Мы с мамой пошли за билетами в обратный путь на железнодорожный вокзал в Новоаннинске. Подходя к привокзальной площади, мы увидели мужика без ноги и на костылях. У него был пиджак, одетый на голое тело и кепка, лицо изуродовано ожогами. Он бил себя кулаком в грудь и орал на всю площадь: «Я в танке горел!»
А дальше ругался нецензурно. Увидев меня, он перестал орать, и протяжным голосом завопил, обращаясь ко мне: «Да-а-ай десять копе-е-ек! Да-а-ай десять копе-е-ек!» Меня как ветром сдуло.
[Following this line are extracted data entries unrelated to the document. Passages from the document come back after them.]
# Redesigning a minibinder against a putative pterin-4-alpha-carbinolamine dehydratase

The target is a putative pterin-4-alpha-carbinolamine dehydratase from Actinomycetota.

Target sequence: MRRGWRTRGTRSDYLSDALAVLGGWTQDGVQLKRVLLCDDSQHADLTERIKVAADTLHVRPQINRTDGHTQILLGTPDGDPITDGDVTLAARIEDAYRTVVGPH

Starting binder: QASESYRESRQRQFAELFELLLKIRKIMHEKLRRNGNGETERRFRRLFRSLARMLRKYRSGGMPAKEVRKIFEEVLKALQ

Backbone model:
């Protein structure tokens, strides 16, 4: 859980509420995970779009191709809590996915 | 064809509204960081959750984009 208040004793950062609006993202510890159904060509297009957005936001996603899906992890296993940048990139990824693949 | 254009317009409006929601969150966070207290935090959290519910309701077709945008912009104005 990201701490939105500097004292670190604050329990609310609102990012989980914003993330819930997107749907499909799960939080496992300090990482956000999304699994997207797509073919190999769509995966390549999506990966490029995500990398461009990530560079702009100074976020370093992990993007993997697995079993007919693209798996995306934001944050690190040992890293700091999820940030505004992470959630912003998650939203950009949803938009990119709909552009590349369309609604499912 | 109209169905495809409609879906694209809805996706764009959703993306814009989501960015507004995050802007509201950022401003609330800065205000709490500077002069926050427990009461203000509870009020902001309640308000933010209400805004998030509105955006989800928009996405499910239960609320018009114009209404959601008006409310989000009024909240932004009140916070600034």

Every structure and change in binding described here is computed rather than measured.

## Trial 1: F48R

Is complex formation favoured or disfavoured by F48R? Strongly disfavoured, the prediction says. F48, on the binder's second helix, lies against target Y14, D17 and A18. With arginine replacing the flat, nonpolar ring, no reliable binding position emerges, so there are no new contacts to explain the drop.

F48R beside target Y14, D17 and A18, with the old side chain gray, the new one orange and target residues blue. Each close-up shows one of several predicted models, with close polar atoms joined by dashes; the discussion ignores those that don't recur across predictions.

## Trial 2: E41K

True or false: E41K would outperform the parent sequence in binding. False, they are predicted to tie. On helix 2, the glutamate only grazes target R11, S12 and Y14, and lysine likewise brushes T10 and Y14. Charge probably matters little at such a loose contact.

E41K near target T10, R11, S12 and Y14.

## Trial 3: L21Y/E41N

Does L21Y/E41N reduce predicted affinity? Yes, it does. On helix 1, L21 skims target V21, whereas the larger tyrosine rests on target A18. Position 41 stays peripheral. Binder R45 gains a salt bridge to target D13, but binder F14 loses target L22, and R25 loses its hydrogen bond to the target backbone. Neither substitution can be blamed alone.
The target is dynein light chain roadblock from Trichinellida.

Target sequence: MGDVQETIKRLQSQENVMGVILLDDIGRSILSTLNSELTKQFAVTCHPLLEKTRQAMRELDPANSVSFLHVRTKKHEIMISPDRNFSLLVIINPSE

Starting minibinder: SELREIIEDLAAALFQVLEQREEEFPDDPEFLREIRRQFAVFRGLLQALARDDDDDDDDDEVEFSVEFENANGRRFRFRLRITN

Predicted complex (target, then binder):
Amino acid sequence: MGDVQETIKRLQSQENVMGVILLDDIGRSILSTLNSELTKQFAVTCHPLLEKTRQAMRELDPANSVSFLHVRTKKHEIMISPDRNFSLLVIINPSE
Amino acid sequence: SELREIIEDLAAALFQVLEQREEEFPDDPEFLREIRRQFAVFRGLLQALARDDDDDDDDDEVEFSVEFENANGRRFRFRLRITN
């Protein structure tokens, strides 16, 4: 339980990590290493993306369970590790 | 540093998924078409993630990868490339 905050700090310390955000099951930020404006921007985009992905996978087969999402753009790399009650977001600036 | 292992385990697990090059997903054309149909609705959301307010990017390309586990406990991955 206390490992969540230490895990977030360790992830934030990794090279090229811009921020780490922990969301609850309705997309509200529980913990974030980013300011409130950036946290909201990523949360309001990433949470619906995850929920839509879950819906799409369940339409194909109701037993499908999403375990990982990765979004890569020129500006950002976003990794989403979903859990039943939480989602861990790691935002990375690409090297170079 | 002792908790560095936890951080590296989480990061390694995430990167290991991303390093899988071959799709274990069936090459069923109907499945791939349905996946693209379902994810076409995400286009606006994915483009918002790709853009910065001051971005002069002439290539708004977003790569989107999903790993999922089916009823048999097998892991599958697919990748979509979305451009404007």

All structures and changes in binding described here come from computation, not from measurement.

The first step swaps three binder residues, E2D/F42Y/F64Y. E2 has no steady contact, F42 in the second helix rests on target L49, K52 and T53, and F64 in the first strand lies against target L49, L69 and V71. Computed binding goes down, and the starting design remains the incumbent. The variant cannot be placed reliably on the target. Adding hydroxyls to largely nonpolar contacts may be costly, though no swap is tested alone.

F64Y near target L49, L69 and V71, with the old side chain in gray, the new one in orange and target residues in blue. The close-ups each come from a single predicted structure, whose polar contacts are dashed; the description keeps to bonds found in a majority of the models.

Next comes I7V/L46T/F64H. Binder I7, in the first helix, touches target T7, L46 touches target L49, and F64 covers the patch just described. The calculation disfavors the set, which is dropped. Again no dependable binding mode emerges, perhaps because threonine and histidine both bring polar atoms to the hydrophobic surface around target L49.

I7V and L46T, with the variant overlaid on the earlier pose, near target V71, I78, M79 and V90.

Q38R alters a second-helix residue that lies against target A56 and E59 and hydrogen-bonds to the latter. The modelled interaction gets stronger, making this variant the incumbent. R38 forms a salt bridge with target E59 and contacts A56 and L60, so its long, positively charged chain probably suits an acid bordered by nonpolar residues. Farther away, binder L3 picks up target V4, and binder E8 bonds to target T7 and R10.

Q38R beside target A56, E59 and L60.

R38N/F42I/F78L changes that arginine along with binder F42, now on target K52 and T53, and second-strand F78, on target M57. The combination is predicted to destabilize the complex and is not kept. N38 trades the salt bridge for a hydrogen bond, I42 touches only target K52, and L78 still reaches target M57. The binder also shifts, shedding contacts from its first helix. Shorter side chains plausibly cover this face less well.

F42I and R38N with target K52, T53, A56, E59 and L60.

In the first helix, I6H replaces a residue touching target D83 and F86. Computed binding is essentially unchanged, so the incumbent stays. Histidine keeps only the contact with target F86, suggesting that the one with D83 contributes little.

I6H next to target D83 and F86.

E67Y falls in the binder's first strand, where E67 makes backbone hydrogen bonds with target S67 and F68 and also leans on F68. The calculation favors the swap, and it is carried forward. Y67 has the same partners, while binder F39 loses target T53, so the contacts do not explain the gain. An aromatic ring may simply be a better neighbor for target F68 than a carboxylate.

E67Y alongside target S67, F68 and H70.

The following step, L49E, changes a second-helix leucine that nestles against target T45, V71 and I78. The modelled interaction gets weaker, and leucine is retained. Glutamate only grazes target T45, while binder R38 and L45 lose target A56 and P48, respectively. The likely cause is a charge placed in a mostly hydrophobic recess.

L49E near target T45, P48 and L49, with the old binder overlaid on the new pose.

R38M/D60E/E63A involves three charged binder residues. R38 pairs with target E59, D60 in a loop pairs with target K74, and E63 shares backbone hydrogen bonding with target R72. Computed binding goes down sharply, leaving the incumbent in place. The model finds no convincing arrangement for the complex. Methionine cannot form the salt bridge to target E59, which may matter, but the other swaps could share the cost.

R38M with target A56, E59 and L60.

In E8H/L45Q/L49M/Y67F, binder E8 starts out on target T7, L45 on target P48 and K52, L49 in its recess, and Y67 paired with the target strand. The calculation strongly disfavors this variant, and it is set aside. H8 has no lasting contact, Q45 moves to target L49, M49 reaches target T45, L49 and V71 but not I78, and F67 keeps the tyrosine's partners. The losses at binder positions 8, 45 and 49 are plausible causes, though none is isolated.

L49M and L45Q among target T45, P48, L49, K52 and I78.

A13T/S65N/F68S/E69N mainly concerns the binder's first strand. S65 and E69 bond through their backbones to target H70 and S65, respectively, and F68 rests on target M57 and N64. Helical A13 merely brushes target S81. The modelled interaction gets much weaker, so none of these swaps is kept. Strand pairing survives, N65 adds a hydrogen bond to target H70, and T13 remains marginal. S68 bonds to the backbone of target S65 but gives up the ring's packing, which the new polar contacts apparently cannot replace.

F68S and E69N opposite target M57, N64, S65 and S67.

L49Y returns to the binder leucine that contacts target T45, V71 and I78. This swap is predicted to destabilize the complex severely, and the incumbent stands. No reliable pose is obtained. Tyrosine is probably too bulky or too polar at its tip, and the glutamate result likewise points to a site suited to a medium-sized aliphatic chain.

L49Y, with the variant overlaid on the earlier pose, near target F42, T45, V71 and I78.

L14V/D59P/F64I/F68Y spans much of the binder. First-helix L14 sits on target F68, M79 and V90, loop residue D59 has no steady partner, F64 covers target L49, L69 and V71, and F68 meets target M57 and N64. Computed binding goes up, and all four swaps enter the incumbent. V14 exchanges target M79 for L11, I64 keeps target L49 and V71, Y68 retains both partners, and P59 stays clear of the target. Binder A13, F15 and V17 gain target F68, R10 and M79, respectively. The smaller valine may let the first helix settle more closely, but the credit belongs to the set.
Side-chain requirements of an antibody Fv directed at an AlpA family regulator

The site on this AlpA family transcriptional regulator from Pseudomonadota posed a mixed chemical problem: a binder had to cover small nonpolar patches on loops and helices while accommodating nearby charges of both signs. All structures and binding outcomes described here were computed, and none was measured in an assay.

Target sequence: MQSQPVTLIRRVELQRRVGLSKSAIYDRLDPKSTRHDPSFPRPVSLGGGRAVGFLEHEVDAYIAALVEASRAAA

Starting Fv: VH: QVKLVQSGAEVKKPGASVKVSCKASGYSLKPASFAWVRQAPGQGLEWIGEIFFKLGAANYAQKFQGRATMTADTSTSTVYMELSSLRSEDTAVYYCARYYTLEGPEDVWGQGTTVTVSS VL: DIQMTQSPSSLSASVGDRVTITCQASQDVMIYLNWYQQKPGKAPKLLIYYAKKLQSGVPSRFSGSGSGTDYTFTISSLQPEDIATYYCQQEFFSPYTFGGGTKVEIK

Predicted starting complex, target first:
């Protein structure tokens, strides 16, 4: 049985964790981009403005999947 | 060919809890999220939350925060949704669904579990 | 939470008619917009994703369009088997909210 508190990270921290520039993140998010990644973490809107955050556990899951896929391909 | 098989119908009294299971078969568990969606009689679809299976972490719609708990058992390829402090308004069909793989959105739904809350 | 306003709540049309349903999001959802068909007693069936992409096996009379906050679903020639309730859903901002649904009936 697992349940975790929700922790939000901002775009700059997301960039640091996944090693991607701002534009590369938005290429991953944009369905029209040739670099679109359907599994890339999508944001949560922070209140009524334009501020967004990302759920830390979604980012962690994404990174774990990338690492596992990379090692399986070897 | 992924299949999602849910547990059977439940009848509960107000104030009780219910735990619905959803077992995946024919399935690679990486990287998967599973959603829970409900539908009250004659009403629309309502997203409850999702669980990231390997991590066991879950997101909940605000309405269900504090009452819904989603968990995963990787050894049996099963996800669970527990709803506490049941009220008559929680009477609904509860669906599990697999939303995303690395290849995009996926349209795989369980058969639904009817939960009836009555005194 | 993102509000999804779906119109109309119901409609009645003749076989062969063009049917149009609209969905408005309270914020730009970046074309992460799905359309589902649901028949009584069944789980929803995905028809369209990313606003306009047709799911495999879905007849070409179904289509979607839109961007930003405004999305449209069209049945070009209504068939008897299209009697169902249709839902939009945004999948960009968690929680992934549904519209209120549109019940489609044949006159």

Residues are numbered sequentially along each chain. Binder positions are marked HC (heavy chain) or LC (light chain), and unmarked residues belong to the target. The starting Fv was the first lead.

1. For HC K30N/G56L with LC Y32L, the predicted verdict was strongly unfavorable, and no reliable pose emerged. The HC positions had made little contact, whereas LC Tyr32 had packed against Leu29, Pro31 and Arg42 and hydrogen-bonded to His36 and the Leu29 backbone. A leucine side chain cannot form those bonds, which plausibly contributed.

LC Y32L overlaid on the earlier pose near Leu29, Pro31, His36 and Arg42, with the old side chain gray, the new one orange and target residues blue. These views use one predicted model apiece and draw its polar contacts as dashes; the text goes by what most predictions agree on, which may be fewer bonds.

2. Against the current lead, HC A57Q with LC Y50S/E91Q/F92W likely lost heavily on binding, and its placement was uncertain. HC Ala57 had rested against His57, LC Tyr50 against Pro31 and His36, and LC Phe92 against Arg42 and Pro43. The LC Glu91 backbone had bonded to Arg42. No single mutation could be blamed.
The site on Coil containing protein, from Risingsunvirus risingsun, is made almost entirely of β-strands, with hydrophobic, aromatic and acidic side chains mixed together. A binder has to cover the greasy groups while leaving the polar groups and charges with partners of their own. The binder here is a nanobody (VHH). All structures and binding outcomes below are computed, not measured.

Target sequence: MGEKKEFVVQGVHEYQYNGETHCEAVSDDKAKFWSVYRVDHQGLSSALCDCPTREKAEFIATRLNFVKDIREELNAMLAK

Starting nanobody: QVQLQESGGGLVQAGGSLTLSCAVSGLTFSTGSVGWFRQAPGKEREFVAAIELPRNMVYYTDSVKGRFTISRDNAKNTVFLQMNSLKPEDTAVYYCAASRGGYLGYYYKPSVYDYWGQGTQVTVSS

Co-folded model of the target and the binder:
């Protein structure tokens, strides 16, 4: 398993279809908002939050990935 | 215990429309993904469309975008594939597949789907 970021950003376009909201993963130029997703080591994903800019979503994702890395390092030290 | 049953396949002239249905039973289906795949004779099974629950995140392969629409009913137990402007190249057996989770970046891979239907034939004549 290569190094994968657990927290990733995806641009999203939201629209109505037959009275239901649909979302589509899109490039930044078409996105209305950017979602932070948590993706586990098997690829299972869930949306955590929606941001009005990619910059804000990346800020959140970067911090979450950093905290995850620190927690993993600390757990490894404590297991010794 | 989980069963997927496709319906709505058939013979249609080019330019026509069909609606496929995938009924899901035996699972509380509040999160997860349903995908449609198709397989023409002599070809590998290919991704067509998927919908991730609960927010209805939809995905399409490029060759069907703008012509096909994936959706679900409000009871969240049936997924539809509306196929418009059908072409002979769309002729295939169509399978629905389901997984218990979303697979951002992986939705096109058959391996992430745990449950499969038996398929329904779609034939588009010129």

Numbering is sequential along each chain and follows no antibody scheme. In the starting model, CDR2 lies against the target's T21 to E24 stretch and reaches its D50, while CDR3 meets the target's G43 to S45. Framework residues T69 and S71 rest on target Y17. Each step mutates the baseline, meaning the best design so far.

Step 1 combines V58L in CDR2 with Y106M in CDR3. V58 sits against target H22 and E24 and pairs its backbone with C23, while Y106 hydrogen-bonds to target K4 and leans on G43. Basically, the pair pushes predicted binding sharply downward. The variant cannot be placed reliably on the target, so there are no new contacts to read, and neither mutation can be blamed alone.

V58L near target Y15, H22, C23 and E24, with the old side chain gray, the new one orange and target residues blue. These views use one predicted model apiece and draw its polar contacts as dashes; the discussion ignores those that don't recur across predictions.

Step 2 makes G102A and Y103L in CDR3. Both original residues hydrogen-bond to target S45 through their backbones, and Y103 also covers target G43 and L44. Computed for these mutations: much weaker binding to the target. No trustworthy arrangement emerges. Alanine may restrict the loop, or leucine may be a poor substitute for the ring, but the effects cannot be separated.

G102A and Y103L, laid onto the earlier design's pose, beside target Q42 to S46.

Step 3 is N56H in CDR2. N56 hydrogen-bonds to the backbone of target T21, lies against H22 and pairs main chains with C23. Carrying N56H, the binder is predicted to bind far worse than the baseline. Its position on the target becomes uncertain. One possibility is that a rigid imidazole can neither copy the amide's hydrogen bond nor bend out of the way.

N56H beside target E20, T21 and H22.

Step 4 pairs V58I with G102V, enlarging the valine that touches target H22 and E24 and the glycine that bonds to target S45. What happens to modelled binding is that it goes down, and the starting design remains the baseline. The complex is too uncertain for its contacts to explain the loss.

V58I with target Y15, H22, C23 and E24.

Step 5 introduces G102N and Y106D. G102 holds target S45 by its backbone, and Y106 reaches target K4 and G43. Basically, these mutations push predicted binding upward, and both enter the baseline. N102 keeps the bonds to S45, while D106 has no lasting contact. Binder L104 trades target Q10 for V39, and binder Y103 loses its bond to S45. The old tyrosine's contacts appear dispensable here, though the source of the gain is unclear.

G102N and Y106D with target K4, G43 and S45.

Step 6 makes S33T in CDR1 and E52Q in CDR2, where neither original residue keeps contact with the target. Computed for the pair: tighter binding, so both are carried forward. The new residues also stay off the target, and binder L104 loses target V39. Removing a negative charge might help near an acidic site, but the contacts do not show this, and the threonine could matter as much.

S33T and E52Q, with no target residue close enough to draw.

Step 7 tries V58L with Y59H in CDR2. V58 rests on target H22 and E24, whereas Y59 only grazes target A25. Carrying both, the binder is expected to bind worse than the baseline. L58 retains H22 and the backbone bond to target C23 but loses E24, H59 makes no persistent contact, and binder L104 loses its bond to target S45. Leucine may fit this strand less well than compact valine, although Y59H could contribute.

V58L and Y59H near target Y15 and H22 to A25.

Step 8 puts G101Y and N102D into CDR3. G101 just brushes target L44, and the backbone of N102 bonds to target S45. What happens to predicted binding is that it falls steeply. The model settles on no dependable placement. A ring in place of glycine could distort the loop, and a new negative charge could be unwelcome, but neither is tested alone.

Увеченый грозил мне вслед костылём и продолжал орать: «Да-а-ай десять копе-е-ек!» Когда мать покупала у привокзальной торговки сметану, бабка, крестясь, говорила: «Да, горел. Тогда-то умом и тронулся. Его здесь все знают. Вот он и пристаёт к приезжим. Были да давно пропил». На обратном пути я спросил у матери: «А что пропил?» А она ответила: «Ордена и медали».
В Волгограде между поездами ходили на Мамаев курган. Среди величественных монументов и скульптур мне всё мерещился мужик весь в пропитых орденах, который грозил мне костылём и орал: «Я в танке горел! Да-а-ай десять копе-е-ек!».